Çocuk kasabanın dar sokaklarında eşşek sırtında yapılan yolculukları, yuvarlak yüzlü öğretmeninin öğrettiği şiirleri hiç unutmadı. Bayramları, küçük camekanlı dükkanları, ayağına zor bulduğu iskarpinleri hiç unutmadı. Ankara hep acı ve ameliyat demekti çocuk için. Ortaokulu okudu, sık sık ameliyat oldu. Okulu hep çok sevdi. Çünkü okul varsa ameliyat yoktu çocuk için. O kadar çok ameliyat oldu ki çocuk, büyük rastlantılar girdi hayatına. Mesela eğer o gün öksürük nedeniyle ameliyatı ertelenmese belkide yaşamıyor olacaktı. Hastanede ciddi bir teknik sorun çıkmış, ameliyatta bir çok hasta hayatını kaybetmişti. Güzel şeylerde oldu tabi ki ankara’da şehire uzak, adamın çalıştığı hastaneye yakın apartman dairesinde; dışarıda kocaman bir anten, evin baş köşesinde kurulu national televizyon ile rüyalarına kavuştu çocuk. Bir sabah mehter marşları. Kıbrıs harekatı başlamıştı. National televizyondan seyretmişti. Sonra ameliyat olduğu hastanenin koğuşlarında ölümü bekleyen askerleri gördü hüzün ile. Savaşın acı bir şey olduğunu gözlerinin içine bakarak şehit olan askerleri gördükçe anladı. Yüreğine oturdu hiç çıkmadı oradan.

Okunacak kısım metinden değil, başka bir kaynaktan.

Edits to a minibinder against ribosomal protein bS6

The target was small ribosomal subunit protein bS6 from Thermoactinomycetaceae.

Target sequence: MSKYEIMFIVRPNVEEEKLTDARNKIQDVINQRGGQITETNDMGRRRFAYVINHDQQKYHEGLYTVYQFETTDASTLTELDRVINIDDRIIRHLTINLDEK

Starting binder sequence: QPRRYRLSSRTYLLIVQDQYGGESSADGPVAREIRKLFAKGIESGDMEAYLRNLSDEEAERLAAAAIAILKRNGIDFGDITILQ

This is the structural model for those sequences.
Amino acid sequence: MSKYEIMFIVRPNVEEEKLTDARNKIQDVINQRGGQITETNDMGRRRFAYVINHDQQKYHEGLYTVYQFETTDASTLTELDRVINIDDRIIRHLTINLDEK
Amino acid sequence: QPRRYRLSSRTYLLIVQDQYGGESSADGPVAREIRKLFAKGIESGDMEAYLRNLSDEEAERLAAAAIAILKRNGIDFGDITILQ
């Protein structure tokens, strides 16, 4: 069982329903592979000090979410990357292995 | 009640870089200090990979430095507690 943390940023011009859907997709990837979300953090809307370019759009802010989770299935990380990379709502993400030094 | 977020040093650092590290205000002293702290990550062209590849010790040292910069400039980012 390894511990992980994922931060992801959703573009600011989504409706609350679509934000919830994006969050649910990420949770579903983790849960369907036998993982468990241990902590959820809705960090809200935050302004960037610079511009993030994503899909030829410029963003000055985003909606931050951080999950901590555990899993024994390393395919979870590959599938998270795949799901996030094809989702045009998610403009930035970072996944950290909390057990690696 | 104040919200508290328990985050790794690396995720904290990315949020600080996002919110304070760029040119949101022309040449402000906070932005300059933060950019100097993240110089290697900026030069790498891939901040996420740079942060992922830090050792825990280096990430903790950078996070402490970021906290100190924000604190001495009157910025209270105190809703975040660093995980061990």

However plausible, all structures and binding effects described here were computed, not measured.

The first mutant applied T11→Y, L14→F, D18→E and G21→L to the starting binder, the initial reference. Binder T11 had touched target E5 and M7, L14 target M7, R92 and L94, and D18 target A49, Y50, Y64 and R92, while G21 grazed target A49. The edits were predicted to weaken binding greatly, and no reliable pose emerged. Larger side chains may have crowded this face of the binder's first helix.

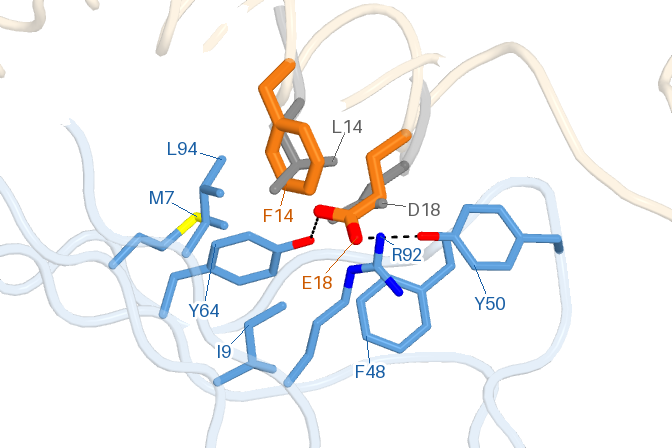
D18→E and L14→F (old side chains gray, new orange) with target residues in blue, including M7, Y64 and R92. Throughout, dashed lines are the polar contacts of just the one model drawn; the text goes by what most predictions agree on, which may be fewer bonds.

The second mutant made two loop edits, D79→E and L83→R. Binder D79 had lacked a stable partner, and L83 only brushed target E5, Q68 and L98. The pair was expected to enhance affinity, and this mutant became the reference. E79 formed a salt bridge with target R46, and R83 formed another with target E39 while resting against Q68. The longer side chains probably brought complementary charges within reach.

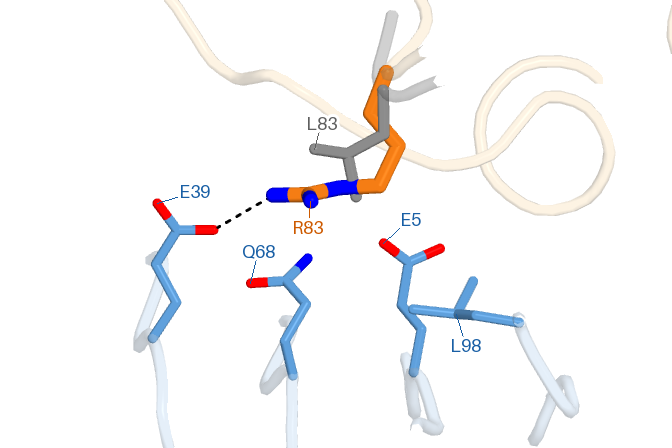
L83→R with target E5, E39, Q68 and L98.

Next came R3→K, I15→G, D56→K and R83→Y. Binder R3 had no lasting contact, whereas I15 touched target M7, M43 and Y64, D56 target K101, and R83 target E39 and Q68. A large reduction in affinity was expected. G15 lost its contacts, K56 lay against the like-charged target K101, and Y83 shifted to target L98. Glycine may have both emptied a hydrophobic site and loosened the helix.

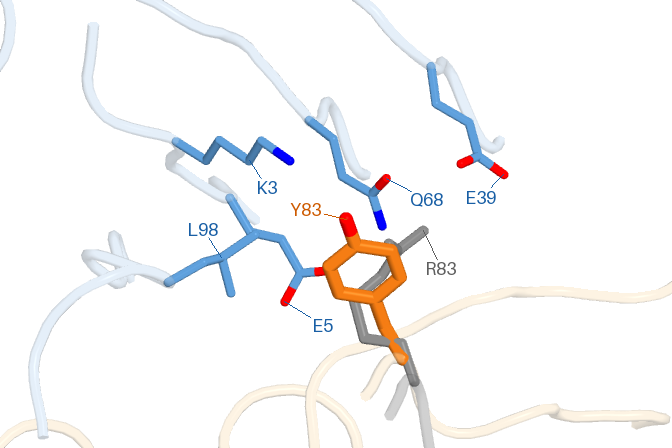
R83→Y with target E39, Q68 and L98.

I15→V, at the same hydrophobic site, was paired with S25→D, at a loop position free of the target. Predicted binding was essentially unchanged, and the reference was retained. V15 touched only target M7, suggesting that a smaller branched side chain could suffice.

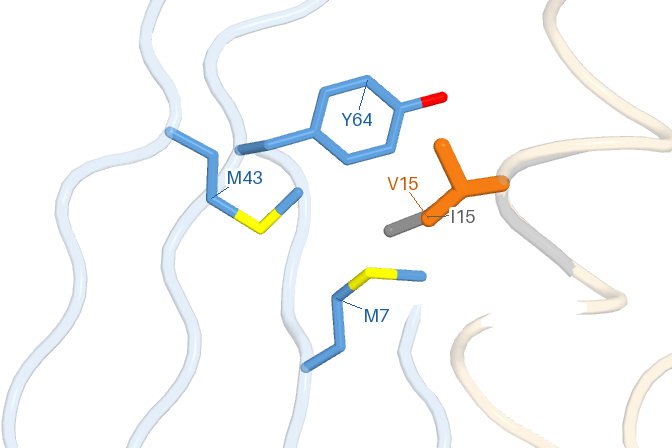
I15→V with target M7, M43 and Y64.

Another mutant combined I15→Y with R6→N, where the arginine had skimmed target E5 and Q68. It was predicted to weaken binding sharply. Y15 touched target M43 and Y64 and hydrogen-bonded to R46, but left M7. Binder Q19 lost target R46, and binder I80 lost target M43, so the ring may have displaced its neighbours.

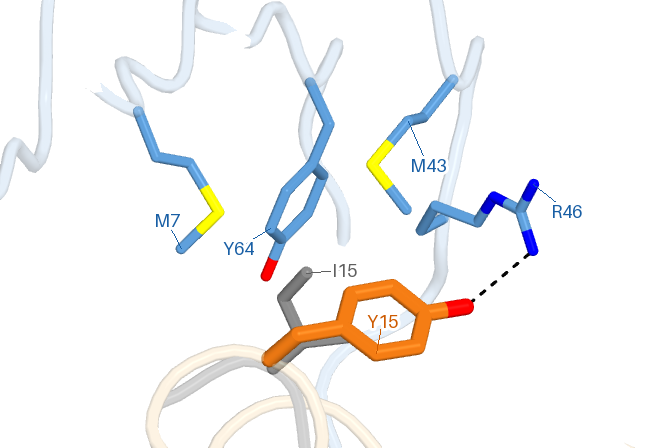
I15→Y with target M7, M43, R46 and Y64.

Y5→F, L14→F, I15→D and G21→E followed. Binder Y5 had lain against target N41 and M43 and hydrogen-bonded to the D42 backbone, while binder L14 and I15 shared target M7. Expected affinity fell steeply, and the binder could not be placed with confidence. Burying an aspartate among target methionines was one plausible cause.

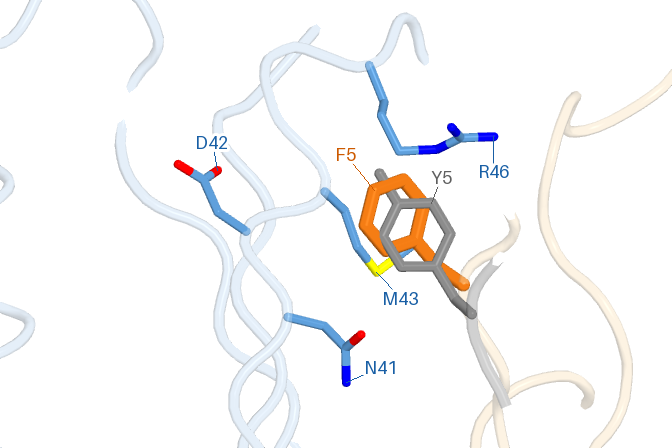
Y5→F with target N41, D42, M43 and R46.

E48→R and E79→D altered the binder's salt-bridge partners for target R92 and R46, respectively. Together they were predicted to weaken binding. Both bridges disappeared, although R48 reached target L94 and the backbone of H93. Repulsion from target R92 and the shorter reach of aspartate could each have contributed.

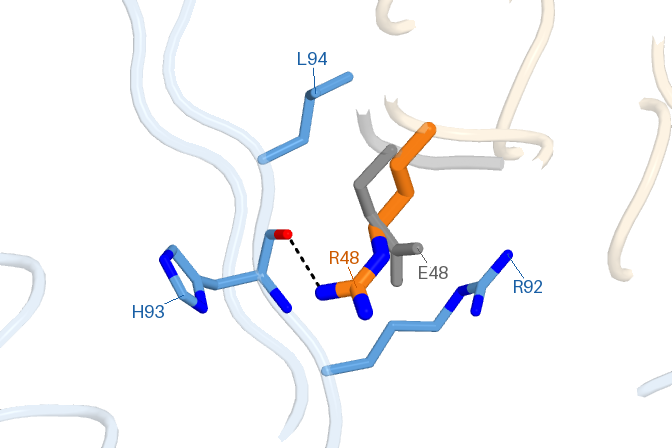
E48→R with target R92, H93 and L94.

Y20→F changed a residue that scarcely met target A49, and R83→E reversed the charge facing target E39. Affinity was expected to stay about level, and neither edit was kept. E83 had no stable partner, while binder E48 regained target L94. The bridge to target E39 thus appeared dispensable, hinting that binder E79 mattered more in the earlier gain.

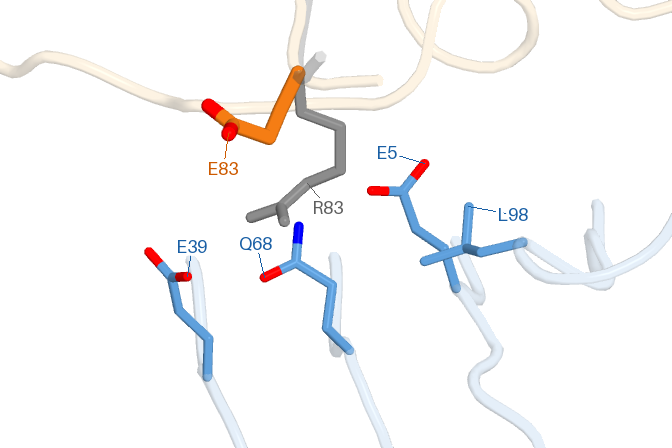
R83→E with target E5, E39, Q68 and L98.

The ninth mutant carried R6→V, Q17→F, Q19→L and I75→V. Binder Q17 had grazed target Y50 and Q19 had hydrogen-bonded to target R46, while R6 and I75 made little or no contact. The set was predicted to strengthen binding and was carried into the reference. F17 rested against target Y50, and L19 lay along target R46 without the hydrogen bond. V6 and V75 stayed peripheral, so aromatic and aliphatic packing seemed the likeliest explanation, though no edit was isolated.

Son ameliyattan sonra ayağında metal eklemli bir ayakkabı ile İzmir’e taşındılar. Adam emekli olmuştu. Şehrin varoşlarından birinde borcu çok bir daire almışlardı. O birkaç yıl yokluk ile geçti. O yokluktan iyi bir liseye yazılamadı çocuk, ama bunu hiç sorun etmedi. Adam küçük bir dükkandan kazandığı ile baktı aileye. Yıllar geçti. O yıllar anarşi yilları. Kadın büyüyen oğlu her geç kaldığında eve nefesini tutup bekledi. Oğlan o sene tıp fakültesini kazandığında adam ve kadın sarılıp uzun uzun ağladılar sessizce.
Bavulunu hazırlamıştı anası çocuğun. Çocuk babasına baktı uzun uzun. Deniz kıyısına indiler adam ile çocuk. Çocuk babasının çayını yudumlamasını bekledi. Bir pasaport kahvesinden denizi seyrettiler. Çocuk İzmir’de ilk sahile indikleri günü hatırlattı adama. Ayağında metal eklemli bir ayakkabı. Kemeraltı girişinden yem alıp, kordonda balık avlamaya gelmişlerdi. Adam uzun uzun ağlamıştı. Çocuk uzun uzun susmuştu. Akşam olana kadar adamın gözyaşları misinaya su olmuştu. İşte çocuk o günü hatırlattı babasına. “Bitti baba “ dedi. Sadece denize baktı uzun uzun. Babası susuyordu çocuk hıçkıra hıçkıra ağlıyordu. Akşam oldu, çocuk kalktı. “ evet baba” dedi “artık hayatı değiştirme zamanı. Hep sen değiştirdin, hep sen koşturdun. Şimdi sıra bende. Topallığıma takılma. Senin çaban ile yendik onu bu güne kadar bundan sonra da yeneriz.”. İzmirde gün kararmıştı. Martılar uçuyordu başlarının üzerinden. Karşıyaka vapuru sirenlerini çalıyordu. Dolmuş muavinleri gürültülü müşteri kavgasında. Adam İstanbul’u hatırladı. Boğazı, martı çığlıklarını, hayatı ve acılarını. Derin bir soluk aldı. Oğlunun koluna girdi. İzmir geceden yanıyordu.
Bir solukta okudum. Kaleminize sağlık
Teşekkür ederim
Harika bir hikaye olmuş.yüreğinize sağlık
Teşekkür ederim
Yine bir solukta ve zevkle okuduğum güzel yazilarinizdan biri .... Kaleminize yüreğinize sağlık ????